§ BRIEF:
When you reach the line containing "Arg99 to Tyr near", begin copying exactly, and keep going through the last line of the records below, copying nothing before it.

Excerpts from a dataset

····················

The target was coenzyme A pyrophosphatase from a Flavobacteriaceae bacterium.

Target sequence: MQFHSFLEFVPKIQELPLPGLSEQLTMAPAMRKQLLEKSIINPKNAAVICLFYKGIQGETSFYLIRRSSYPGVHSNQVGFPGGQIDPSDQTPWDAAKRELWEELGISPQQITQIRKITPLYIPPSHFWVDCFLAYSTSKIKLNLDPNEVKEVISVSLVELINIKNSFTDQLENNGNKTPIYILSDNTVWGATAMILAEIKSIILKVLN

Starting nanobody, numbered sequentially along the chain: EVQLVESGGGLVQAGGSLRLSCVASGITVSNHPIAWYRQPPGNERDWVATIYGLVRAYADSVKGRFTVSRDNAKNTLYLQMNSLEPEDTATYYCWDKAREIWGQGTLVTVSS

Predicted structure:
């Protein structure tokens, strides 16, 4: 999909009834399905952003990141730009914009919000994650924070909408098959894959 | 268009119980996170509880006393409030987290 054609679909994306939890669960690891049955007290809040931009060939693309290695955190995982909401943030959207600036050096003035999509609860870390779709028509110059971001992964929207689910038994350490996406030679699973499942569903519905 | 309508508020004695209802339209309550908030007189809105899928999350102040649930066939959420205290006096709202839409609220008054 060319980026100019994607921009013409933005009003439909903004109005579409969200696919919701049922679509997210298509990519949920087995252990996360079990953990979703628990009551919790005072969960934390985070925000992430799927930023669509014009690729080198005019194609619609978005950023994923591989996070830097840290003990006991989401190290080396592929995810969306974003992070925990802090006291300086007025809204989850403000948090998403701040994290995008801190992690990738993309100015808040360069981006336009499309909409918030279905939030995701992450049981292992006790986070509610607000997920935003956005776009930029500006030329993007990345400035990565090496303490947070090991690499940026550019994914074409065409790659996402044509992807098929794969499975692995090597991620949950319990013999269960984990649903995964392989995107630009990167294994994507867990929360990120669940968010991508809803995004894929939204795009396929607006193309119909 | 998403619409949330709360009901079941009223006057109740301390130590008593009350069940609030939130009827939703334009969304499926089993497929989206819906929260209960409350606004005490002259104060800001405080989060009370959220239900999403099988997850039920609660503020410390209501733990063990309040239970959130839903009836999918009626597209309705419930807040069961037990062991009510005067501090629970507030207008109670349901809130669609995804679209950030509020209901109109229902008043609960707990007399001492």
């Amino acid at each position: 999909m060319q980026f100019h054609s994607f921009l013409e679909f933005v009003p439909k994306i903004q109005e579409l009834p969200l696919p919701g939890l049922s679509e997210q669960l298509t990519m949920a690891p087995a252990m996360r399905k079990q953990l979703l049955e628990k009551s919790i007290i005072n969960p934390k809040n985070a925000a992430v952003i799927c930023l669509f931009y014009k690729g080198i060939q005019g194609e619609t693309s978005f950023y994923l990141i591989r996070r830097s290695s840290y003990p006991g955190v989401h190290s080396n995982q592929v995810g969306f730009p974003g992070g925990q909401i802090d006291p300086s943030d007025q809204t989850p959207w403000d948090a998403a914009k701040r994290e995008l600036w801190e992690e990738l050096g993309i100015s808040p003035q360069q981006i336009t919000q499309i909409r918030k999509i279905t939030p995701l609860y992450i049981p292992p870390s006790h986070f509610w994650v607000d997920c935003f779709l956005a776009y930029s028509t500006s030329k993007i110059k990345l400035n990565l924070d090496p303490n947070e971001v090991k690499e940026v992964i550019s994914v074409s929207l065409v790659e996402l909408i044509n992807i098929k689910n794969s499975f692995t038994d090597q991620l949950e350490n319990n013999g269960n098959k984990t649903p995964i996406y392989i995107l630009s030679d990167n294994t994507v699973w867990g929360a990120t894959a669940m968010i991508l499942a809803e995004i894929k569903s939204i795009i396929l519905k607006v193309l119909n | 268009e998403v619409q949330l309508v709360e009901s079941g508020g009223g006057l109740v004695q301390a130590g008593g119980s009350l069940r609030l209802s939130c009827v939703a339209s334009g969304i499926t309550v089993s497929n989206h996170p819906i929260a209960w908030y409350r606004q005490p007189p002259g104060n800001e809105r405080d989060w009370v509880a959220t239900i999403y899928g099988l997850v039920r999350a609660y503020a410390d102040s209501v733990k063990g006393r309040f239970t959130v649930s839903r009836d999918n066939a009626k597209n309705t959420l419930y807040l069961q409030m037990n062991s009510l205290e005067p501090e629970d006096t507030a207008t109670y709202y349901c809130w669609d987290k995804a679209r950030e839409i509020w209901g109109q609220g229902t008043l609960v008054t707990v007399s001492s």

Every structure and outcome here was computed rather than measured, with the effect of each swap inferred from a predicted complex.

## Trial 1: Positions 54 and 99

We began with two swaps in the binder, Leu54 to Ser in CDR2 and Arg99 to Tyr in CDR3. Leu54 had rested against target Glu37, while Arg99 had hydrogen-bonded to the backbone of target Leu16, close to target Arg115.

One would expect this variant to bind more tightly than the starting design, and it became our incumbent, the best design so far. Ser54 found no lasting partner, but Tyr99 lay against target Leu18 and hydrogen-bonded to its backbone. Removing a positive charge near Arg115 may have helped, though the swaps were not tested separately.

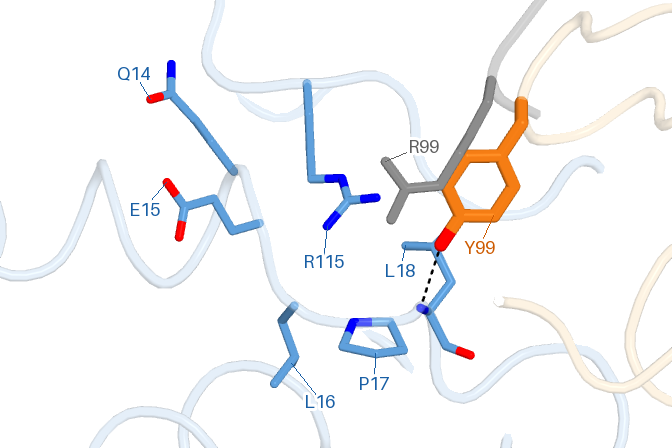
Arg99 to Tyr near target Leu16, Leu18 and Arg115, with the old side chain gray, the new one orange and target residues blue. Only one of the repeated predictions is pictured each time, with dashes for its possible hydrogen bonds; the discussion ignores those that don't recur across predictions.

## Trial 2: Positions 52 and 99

····················

§ THE COMPLETED TASK:
Arg99 to Tyr near target Leu16, Leu18 and Arg115, with the old side chain gray, the new one orange and target residues blue. Only one of the repeated predictions is pictured each time, with dashes for its possible hydrogen bonds; the discussion ignores those that don't recur across predictions.

## Trial 2: Positions 52 and 99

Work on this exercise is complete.